Endocrine tumors cause morbidity due to tumor growth on one side and hormone excess on the other side. There is a variety of tumors according to malignant potential and secretory characteristics and they are very informative models to understand both endocrine gland physiology, hormonal secretion dysregulation and tumorigenesis.
The strategy of the Genomics and Signaling of Endocrine Tumors team is based on strong connections with expert clinical teams in endocrine tumors management to benefit from unique high quality clinical samples as a starting point of many of our researches.
We aim to 1) identify molecular alterations from clinical samples of patient with endocrine tumors to develop new diagnostic tools based on their molecular classification 2) better understand the pathophysiology of endocrine tumors using cellular and mice models to unravel signaling alterations in therapeutic perspectives.

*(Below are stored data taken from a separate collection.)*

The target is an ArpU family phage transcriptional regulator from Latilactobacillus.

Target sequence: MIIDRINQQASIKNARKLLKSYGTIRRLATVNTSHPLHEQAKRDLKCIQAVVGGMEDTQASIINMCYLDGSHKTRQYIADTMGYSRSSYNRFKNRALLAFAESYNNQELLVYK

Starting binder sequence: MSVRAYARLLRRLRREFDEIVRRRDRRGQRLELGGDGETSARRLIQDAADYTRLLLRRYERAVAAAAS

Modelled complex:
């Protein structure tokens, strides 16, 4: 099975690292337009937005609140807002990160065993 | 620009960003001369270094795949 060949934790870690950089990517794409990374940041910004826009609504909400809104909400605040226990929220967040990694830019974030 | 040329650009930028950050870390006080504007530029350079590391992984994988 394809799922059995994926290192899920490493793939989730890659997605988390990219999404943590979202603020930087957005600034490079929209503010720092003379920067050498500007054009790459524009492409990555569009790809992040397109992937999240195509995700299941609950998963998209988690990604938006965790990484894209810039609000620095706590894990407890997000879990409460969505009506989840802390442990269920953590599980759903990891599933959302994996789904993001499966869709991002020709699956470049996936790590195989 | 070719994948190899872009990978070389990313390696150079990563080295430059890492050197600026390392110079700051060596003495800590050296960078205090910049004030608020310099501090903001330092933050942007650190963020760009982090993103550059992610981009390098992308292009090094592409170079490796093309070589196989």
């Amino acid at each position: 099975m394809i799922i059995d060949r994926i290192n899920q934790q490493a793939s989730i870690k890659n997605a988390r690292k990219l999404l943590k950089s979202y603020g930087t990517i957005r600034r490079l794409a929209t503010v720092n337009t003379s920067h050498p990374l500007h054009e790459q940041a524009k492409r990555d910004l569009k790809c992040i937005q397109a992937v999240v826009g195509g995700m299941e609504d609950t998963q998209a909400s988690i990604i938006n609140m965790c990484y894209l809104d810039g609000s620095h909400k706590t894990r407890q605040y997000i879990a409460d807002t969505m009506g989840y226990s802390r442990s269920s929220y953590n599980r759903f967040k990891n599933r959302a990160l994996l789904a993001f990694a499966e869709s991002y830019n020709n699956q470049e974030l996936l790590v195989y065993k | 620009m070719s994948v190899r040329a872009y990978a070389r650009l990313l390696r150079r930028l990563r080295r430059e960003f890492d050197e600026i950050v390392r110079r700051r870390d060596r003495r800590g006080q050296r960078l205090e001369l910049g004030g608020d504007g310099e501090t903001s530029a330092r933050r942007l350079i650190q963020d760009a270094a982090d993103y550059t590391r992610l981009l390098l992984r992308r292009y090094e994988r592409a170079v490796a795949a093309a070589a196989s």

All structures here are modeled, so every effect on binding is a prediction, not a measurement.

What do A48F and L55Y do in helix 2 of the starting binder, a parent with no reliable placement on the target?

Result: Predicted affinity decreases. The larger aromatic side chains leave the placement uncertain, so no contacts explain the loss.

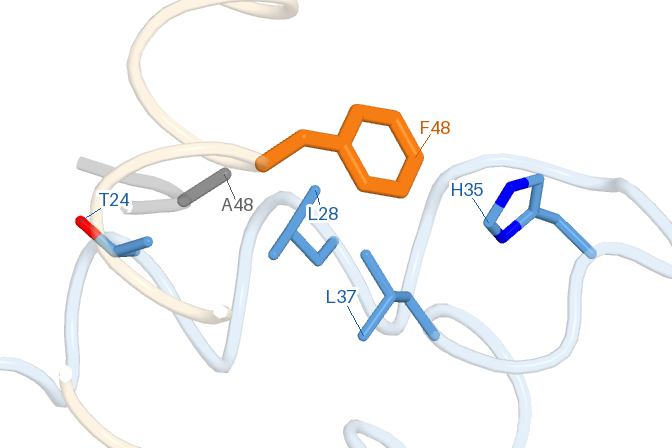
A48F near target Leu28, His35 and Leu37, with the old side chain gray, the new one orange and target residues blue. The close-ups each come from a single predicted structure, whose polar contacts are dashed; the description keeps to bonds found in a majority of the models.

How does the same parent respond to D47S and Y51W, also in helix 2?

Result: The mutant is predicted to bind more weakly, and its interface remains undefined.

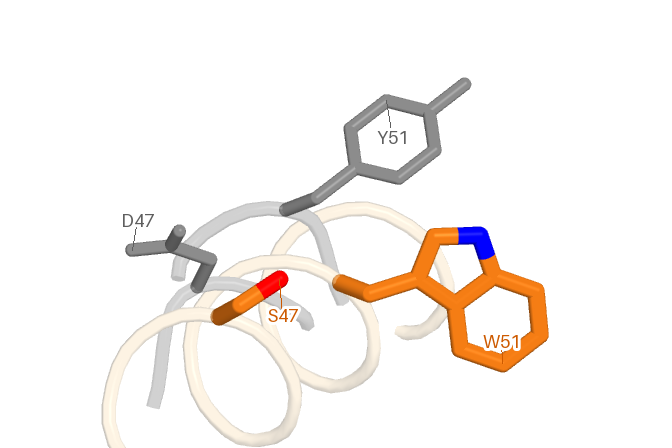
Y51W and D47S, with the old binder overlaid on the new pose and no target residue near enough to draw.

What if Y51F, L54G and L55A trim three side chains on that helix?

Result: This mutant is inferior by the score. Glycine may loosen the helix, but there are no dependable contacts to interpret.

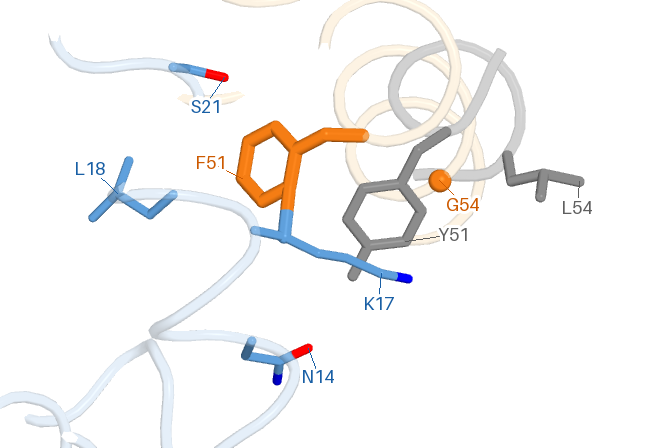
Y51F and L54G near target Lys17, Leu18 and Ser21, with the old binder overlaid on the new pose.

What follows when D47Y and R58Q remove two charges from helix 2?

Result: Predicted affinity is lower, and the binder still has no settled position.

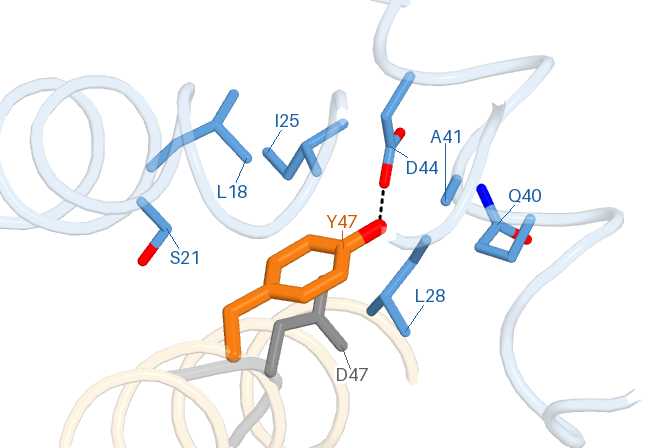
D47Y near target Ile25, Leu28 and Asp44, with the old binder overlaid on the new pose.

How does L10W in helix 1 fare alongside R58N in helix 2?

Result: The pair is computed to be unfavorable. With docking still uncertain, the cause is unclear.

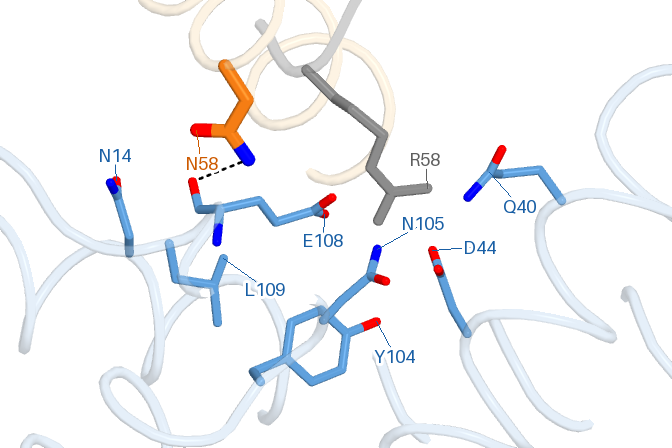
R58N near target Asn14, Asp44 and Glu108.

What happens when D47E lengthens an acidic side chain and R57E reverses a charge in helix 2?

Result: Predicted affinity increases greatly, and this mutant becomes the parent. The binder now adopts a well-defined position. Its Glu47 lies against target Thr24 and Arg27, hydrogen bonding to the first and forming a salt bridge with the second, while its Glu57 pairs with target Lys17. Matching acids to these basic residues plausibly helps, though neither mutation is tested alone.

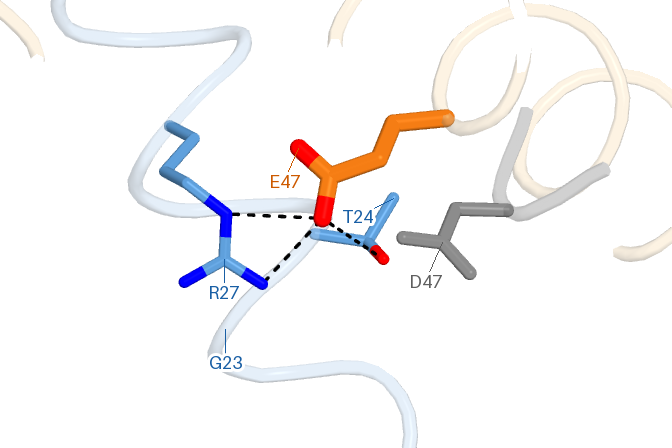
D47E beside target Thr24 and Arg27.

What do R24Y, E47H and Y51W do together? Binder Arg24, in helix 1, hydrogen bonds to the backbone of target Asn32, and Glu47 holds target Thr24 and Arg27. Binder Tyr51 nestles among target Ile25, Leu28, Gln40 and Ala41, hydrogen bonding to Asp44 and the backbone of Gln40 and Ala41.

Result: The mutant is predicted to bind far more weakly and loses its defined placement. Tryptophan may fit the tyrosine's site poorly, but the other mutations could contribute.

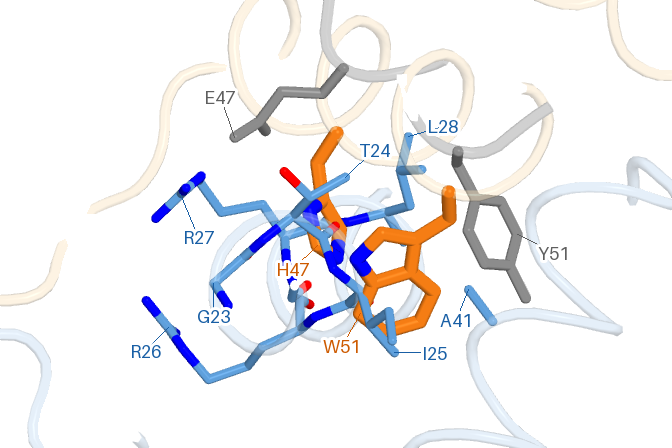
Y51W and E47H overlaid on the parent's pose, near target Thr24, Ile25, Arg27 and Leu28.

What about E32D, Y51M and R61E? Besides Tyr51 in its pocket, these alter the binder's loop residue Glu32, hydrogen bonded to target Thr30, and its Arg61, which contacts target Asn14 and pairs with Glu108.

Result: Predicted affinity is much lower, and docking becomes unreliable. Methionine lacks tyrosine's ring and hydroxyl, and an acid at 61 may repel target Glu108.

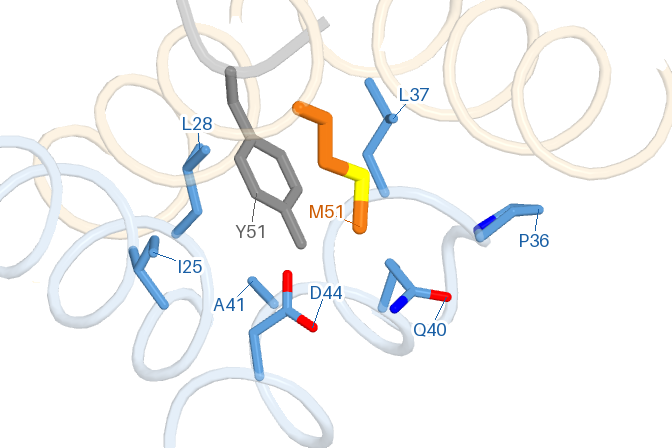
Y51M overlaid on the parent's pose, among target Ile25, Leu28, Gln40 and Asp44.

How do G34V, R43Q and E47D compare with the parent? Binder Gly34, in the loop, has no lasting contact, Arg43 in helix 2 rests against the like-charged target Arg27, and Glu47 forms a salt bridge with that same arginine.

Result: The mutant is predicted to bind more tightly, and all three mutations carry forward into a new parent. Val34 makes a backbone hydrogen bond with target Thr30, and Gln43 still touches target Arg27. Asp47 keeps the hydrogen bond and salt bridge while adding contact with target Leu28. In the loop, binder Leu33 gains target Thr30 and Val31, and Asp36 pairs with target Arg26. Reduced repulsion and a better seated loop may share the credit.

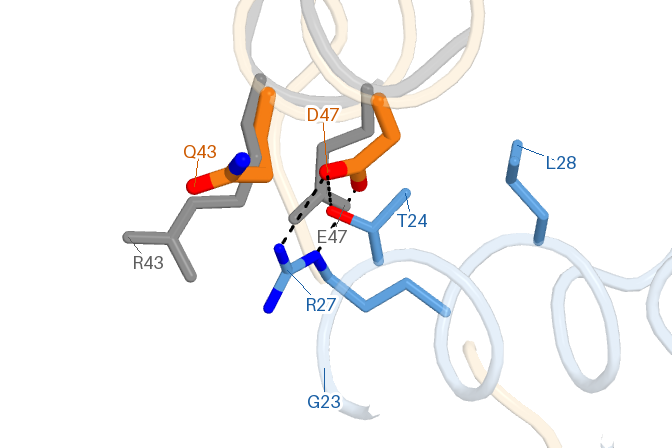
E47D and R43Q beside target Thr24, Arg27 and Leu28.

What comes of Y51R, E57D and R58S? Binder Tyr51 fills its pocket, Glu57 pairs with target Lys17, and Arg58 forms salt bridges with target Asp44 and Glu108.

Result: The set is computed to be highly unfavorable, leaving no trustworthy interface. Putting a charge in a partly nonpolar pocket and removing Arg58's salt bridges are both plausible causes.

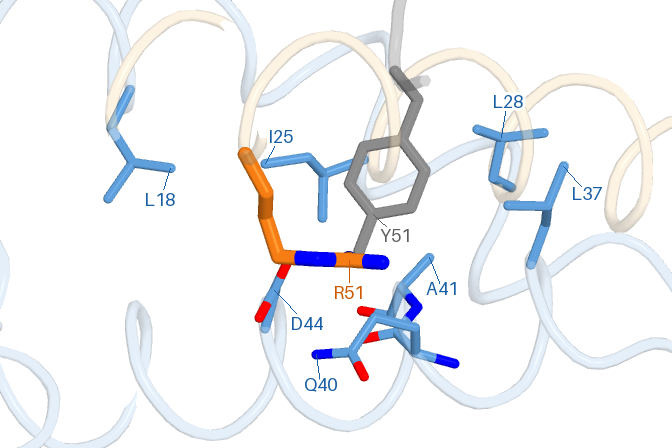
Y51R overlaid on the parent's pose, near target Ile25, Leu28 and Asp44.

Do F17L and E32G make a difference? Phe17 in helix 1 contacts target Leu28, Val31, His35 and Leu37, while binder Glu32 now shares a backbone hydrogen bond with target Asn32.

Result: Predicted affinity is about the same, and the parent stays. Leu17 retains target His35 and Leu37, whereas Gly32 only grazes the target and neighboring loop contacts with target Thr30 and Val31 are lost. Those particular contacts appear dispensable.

Using integrated genomics approaches of endocrine tumors we identify specific genetic and epigenetic alterations that can be used as molecular diagnostic markers. Moreover, the candidate genes and signaling pathways responsible of adrenocortical tumors development or hormone synthesis and secretion are then investigated by combining in vitro and in vivo approaches. Indeed, we develop cellular and mice models reproducing molecular alterations identified in patients in order to understand their role on adrenal differentiation, tumor growth and hormone dysregulation, with the ultimate goal of identifying therapeutic targets.
These researches are developed in close collaborations with various clinical team of the teaching hospital GHU Paris Université Centre as well as national and European networks for the study and care of adrenal tumors.